Records contained in a dataset:
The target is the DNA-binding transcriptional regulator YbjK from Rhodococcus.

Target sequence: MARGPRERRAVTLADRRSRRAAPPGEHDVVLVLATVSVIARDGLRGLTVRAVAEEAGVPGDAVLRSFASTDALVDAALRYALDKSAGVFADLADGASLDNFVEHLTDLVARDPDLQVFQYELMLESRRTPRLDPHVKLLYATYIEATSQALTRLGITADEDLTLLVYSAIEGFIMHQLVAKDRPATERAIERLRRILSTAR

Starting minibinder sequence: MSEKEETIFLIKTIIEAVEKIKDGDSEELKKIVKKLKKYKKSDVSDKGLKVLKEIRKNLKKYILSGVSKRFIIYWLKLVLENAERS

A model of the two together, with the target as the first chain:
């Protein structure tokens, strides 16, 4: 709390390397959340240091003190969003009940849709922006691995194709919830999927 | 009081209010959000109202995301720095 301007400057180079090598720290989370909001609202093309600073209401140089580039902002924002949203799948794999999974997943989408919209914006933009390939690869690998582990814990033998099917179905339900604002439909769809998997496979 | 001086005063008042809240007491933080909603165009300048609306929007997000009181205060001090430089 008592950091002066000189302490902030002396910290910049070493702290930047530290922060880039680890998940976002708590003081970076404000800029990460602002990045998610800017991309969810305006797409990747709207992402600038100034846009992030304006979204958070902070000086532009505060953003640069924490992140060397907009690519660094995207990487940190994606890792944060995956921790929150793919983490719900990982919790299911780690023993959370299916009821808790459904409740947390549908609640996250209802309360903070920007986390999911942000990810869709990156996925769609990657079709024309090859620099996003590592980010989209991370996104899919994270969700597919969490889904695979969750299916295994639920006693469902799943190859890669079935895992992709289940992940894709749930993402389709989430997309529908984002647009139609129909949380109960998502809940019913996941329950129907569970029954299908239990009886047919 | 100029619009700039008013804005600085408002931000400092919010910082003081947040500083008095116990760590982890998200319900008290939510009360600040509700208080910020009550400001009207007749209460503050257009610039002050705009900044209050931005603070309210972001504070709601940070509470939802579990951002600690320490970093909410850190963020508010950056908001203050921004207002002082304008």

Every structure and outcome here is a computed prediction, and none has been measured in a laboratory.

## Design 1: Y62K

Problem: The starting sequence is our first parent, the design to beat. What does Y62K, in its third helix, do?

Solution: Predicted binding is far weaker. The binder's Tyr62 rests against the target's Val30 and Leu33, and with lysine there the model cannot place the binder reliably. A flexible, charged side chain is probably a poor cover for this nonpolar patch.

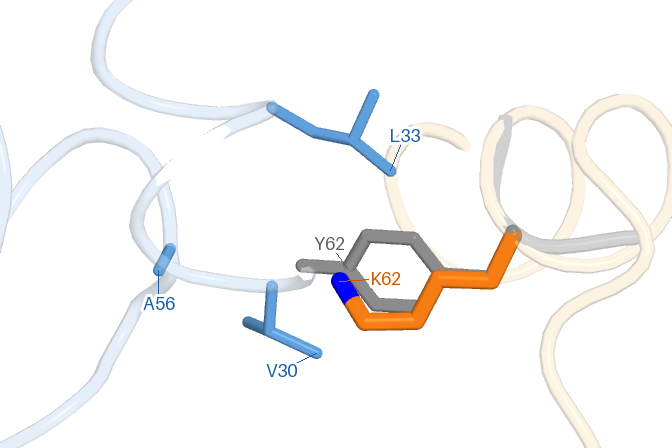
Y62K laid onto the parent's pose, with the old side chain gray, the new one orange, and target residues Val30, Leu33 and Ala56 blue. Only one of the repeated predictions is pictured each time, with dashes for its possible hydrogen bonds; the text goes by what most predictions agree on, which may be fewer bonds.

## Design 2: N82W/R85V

▶ **Problem to work on**: Leaving the pictures out, transcribe the entries above exactly as written.

▶ **Task output**:
The target is the DNA-binding transcriptional regulator YbjK from Rhodococcus.

Target sequence: MARGPRERRAVTLADRRSRRAAPPGEHDVVLVLATVSVIARDGLRGLTVRAVAEEAGVPGDAVLRSFASTDALVDAALRYALDKSAGVFADLADGASLDNFVEHLTDLVARDPDLQVFQYELMLESRRTPRLDPHVKLLYATYIEATSQALTRLGITADEDLTLLVYSAIEGFIMHQLVAKDRPATERAIERLRRILSTAR

Starting minibinder sequence: MSEKEETIFLIKTIIEAVEKIKDGDSEELKKIVKKLKKYKKSDVSDKGLKVLKEIRKNLKKYILSGVSKRFIIYWLKLVLENAERS

A model of the two together, with the target as the first chain:
């Protein structure tokens, strides 16, 4: 709390390397959340240091003190969003009940849709922006691995194709919830999927 | 009081209010959000109202995301720095 301007400057180079090598720290989370909001609202093309600073209401140089580039902002924002949203799948794999999974997943989408919209914006933009390939690869690998582990814990033998099917179905339900604002439909769809998997496979 | 001086005063008042809240007491933080909603165009300048609306929007997000009181205060001090430089 008592950091002066000189302490902030002396910290910049070493702290930047530290922060880039680890998940976002708590003081970076404000800029990460602002990045998610800017991309969810305006797409990747709207992402600038100034846009992030304006979204958070902070000086532009505060953003640069924490992140060397907009690519660094995207990487940190994606890792944060995956921790929150793919983490719900990982919790299911780690023993959370299916009821808790459904409740947390549908609640996250209802309360903070920007986390999911942000990810869709990156996925769609990657079709024309090859620099996003590592980010989209991370996104899919994270969700597919969490889904695979969750299916295994639920006693469902799943190859890669079935895992992709289940992940894709749930993402389709989430997309529908984002647009139609129909949380109960998502809940019913996941329950129907569970029954299908239990009886047919 | 100029619009700039008013804005600085408002931000400092919010910082003081947040500083008095116990760590982890998200319900008290939510009360600040509700208080910020009550400001009207007749209460503050257009610039002050705009900044209050931005603070309210972001504070709601940070509470939802579990951002600690320490970093909410850190963020508010950056908001203050921004207002002082304008």

Every structure and outcome here is a computed prediction, and none has been measured in a laboratory.

## Design 1: Y62K

Problem: The starting sequence is our first parent, the design to beat. What does Y62K, in its third helix, do?

Solution: Predicted binding is far weaker. The binder's Tyr62 rests against the target's Val30 and Leu33, and with lysine there the model cannot place the binder reliably. A flexible, charged side chain is probably a poor cover for this nonpolar patch.

Y62K laid onto the parent's pose, with the old side chain gray, the new one orange, and target residues Val30, Leu33 and Ala56 blue. Only one of the repeated predictions is pictured each time, with dashes for its possible hydrogen bonds; the text goes by what most predictions agree on, which may be fewer bonds.

## Design 2: N82W/R85V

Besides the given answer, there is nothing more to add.